Listen to Your Heart (Part 1)
Listen to your heart, the love songs say. I’ve decided to take that advice. Here is the story…
I am busy writing the latest chapter of The Ascension Papers. A chapter called “What is Love”. It turns out Love is so very much more than I could possibly ever have imagined. And there in lies the problem. You see, if I can’t imagine it then I can’t explain it or describe it. I certainly can’t write about it. So I am at an impasse. Or I would be if my Spirit-Guide, 8, had not presented me with a solution. I have been told to “be silent” for a day. It’s a bit like fasting except, instead of abstaining from food, I will be abstaining from all forms of conversation. This is to be a practice run. In due course, I will be doing this for a bit longer. Maybe a whole week even. But for the first time it will only be one day.
On my silent day I will, from the moment I awake in the morning, to the moment I again go to sleep that night, not speak a word. I will also not be spoken to. I will not engage with all the noise of the television, newspapers, radio or internet. I’ll switch off my mobile phone and forego all email.
I think we are all so bombarded with external noise all the time that we no longer know who we really are, what we really think or believe or what is really important. Our internal intuition, guidance and knowing is pushed into the back seat with the noise, chaos, lies and fabrications that are we force-feed our consciousness with.
So I'm taking a choice to shut up, tune out and listen to my heart. You see I believe the heart is the portal to the soul. It is the place where infinite knowing and wisdom lies. So it is to my heart that I need to listen if I am going to understand what Love really is. It is to my heart that I must listen if I am going to find my truest path forward. So for one whole day I am going to take the time to discipline myself enough to silence all the distractions and LISTEN.
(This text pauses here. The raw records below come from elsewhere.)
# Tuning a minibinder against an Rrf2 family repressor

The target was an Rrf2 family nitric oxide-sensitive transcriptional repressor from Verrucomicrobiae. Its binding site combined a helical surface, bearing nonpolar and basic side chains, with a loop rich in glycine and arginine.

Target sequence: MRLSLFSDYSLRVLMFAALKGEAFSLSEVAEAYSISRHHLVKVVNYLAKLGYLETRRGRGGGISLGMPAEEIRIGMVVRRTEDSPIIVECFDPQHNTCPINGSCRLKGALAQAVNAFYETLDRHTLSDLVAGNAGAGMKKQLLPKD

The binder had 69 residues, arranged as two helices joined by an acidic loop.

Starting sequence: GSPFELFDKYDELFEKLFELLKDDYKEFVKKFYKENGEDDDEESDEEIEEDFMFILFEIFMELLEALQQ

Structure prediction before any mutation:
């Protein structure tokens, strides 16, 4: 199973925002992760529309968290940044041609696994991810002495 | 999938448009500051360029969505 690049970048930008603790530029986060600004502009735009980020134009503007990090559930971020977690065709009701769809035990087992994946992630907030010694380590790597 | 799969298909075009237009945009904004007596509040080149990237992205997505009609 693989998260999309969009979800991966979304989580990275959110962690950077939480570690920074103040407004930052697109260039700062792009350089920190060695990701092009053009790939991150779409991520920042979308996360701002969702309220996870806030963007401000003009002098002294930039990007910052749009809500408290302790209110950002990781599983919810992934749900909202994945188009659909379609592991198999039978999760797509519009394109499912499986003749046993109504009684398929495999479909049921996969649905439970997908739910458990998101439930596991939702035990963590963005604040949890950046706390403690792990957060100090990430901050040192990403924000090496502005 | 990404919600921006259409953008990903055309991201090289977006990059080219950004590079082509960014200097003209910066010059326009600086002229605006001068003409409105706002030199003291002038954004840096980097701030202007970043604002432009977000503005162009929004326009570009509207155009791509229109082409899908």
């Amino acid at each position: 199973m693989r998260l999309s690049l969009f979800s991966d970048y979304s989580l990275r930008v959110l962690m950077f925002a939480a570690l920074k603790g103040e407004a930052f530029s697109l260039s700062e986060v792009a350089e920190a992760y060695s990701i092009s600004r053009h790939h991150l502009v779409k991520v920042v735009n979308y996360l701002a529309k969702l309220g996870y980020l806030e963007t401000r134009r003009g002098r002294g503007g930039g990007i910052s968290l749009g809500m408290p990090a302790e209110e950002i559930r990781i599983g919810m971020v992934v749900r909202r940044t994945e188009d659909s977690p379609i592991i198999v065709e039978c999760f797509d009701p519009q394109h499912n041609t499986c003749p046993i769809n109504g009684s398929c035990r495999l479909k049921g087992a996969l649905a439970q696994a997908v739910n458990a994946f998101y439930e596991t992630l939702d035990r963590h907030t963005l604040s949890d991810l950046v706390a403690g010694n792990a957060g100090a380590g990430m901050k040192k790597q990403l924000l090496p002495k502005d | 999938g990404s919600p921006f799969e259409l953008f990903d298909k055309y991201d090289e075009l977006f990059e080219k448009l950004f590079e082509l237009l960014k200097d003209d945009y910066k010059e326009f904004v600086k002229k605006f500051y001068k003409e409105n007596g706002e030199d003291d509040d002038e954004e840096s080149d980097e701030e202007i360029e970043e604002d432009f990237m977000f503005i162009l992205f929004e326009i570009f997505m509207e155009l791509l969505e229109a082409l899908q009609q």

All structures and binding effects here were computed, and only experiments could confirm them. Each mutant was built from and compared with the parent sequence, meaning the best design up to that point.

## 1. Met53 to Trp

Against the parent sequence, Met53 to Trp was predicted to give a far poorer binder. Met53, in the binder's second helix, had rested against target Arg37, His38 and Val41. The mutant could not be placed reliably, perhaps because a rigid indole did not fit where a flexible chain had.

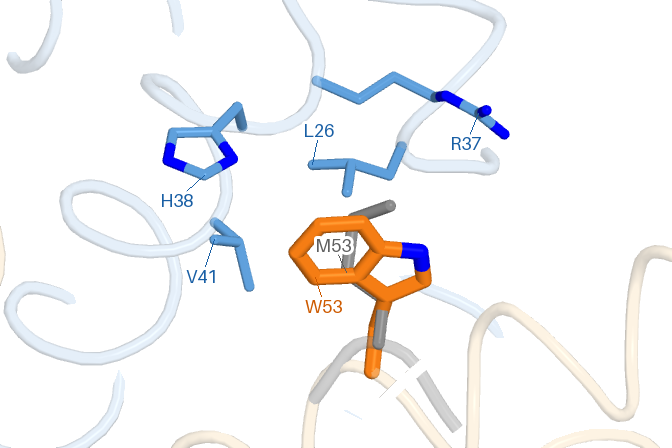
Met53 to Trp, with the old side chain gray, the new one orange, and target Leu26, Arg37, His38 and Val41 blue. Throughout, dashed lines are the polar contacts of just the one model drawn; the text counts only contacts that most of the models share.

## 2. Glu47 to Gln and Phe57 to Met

It should be an interesting exercise. I’ll be doing this tomorrow (Sunday 27 June 2010). I am fortunate that I live out on the farm now so it shouldn’t be too difficult. I have enlisted the support of my lady-love and she has agreed not to talk to me and to let me go about my day silently. I’ll wake up tomorrow morning without an alarm clock. I’ll wake up when my body says so. Then the deep listening will begin. I’ll lie in bed and ask my heart what I should do next, staying there until I have an answer. Then I’ll do what my heart told me to do. When that is done I’ll go to my heart again and find out what I should do next – and so I shall continue for the whole day. Listening to my heart. I am preparing myself for lots of quiet sitting. Probably lots of meditation. I am also prepared for some discomfort and confusion as I get withdrawal symptoms from the addiction to noise and chaos I believe most of us share. But whatever the case, for just one day I will be silent. I will really LISTEN… and then see what comes.